REQUIRED WORK
Across the entries below, tally every line that holds the string "rhodanese" and reply with the number only.

▬▬▬

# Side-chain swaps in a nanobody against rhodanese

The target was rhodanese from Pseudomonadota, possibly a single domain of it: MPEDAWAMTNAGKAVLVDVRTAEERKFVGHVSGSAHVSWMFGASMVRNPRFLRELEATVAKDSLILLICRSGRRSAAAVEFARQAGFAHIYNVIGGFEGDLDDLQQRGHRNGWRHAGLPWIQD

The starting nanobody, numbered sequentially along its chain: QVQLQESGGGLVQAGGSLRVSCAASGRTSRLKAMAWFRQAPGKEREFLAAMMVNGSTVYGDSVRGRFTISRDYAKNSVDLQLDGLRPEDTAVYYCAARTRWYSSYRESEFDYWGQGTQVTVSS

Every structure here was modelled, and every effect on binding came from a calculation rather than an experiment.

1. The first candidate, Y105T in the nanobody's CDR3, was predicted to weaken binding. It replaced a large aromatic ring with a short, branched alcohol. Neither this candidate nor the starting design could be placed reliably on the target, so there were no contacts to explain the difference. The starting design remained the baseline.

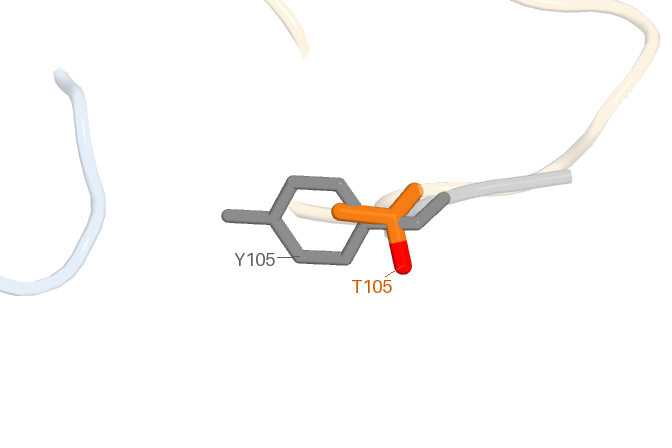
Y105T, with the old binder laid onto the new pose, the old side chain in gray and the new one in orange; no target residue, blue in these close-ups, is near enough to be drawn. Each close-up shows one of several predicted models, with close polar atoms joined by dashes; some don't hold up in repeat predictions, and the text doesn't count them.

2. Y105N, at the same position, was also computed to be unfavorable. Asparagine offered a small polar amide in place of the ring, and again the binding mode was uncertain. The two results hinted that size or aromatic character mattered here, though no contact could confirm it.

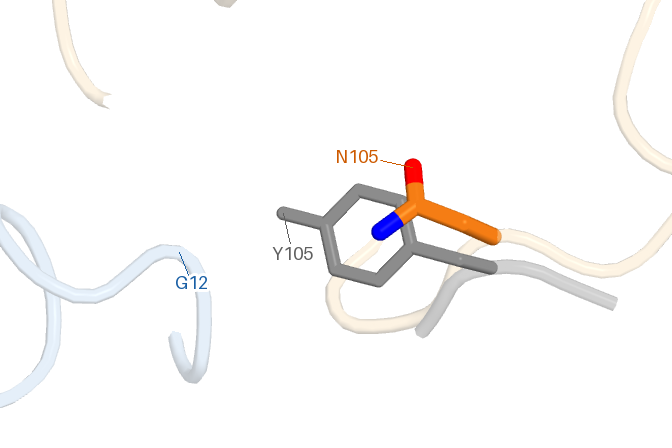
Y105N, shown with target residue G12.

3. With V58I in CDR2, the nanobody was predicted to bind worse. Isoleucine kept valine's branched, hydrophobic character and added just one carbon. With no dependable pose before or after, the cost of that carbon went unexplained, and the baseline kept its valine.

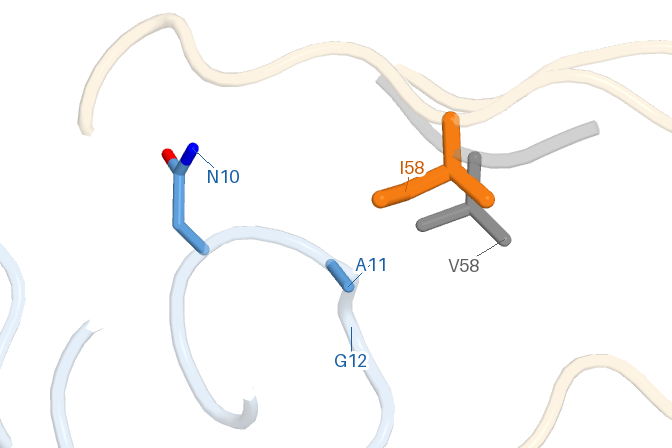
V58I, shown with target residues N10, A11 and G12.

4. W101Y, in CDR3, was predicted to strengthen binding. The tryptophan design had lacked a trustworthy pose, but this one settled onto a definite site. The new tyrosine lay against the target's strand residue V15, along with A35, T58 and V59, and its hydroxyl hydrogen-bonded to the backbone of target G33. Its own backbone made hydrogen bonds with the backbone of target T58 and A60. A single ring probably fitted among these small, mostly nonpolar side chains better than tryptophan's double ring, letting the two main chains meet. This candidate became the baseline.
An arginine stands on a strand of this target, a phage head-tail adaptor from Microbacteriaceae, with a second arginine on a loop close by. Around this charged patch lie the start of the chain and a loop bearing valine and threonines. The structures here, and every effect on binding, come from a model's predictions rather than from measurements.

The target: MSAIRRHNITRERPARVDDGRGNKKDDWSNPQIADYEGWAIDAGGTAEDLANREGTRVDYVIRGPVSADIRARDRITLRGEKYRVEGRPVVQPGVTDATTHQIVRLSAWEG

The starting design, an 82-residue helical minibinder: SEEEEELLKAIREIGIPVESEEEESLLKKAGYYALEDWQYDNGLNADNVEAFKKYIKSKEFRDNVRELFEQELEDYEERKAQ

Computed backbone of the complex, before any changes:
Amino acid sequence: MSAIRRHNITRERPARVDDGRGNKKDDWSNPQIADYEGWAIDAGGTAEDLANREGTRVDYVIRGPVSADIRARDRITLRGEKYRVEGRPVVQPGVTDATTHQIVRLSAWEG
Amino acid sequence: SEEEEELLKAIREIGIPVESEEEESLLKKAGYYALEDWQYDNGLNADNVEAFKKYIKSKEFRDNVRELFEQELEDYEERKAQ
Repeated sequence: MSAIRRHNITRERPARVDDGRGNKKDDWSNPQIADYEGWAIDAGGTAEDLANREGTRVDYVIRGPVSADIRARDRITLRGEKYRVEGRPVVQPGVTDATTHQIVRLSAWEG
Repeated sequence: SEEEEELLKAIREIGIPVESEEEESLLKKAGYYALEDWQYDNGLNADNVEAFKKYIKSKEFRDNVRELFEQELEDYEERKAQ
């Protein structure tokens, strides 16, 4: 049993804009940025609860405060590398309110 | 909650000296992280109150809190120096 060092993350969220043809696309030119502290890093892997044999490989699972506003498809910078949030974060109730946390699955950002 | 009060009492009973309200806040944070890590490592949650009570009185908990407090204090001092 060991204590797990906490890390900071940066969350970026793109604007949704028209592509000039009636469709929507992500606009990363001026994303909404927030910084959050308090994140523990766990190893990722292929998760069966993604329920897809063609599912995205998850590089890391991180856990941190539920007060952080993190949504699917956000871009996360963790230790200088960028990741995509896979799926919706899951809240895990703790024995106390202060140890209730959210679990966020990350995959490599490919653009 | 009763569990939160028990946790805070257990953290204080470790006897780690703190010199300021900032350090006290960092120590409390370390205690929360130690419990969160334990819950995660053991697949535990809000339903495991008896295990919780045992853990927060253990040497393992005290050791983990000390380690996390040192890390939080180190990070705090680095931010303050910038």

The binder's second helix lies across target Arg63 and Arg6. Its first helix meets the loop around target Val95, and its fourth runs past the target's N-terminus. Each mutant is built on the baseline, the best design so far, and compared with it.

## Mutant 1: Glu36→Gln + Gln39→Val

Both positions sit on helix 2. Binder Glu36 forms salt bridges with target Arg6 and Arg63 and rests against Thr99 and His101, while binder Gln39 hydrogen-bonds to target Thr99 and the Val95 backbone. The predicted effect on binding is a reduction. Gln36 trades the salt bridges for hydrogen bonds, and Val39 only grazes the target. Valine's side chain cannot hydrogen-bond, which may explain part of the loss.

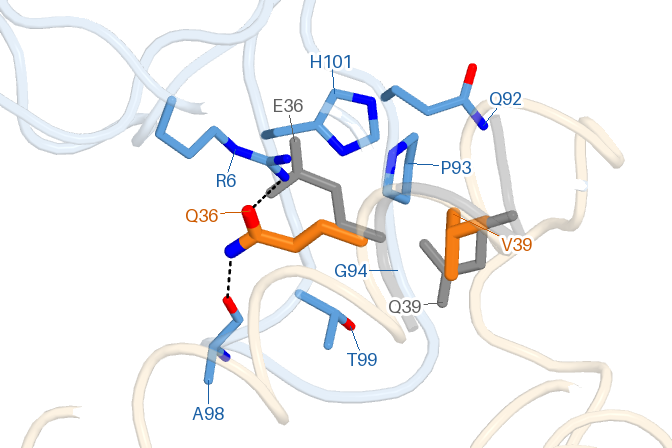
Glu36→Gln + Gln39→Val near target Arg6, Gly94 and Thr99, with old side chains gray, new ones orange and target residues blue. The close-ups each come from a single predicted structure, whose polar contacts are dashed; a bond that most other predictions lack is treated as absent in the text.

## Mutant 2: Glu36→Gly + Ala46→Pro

▬▬▬

RESULT
2